I thought Codecademy’s course “Getting Started Off Platform for Data Science” really deserved more focus than it did when I initially browsed the catalog, regretting that I saw it at the end of my perusal of beginner friendly Python courses. But life moves on. I started going through some intermediate courses with an eye on future studies in machine learning. Here are some notes:

  • Learn Recursion with Python I took purely for fun and curiosity with no expectation of applicability to modern machine learning. In school I learned recursion with Lisp, a language ideally suited for the task. Python wasn’t as good of a fit for the subject, but it was alright. Lisp was also the darling of artificial intelligence research for a while, but I guess the focus has since evolved.

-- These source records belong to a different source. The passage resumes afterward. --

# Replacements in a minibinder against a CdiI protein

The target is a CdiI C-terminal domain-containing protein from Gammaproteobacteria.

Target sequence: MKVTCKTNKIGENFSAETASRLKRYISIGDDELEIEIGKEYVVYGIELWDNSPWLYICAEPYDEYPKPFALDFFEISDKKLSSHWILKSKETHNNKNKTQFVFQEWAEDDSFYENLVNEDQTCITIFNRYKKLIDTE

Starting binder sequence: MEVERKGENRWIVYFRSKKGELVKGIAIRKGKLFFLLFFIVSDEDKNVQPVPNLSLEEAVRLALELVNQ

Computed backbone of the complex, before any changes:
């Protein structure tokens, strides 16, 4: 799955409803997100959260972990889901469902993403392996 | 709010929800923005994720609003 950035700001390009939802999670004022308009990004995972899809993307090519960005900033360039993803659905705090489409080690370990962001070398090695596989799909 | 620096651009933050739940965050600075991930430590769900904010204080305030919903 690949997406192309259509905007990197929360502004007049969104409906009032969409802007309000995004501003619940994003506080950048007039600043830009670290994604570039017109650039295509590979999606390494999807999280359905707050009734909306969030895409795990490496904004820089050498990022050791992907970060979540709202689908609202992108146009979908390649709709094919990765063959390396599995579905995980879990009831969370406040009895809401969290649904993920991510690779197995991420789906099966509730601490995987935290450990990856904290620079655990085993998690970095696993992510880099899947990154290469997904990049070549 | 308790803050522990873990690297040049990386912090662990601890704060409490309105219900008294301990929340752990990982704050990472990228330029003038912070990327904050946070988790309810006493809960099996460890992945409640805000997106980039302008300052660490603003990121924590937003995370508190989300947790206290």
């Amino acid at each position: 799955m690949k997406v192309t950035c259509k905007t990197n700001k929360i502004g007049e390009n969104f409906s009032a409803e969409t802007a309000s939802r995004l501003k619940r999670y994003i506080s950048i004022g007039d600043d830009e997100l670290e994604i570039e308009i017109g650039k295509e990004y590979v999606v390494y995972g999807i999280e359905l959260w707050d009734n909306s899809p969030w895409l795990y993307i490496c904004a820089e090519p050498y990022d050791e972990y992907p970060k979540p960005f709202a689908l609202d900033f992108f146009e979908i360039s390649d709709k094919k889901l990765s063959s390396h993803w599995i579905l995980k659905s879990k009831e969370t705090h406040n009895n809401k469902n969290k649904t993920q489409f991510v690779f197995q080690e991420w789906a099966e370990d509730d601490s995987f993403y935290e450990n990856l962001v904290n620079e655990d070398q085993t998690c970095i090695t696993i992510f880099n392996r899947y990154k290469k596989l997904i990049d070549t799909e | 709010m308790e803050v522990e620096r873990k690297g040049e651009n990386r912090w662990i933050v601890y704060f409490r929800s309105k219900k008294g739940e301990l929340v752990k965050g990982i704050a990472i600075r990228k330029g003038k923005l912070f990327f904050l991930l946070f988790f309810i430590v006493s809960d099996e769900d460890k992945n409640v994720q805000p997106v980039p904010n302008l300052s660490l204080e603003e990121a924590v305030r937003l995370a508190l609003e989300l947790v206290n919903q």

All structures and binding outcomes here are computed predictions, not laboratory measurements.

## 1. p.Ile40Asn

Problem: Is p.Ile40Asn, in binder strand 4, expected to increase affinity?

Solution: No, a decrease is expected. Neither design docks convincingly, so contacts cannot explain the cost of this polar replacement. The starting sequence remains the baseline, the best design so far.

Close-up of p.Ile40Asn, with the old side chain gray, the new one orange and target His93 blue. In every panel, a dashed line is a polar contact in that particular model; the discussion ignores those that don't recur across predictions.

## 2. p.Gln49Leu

  • Learn Data Visualization with Python gave me more depth on two popular Python graphing libraries: Matplotlib and Seaborn. These are both libraries with lots of functionality so “more depth” is still only a brief overview. Still, I anticipate skills here to be useful in the future and not just in machine learning adventures.
  • Learn Statistics with NumPy was expected to be a direct follow-up to the beginner-friendly Statistics with Python course, but it was not a direct sequel and there’s more overlap than I thought there’d be. This course is shorter, with less coverage on statistics but more about NumPy. After taking the course I think I had parsed the course title as “(Learn Statistics) with NumPy” but I think it’s more accurate to think of it as “Learn (Statistics with NumPy)”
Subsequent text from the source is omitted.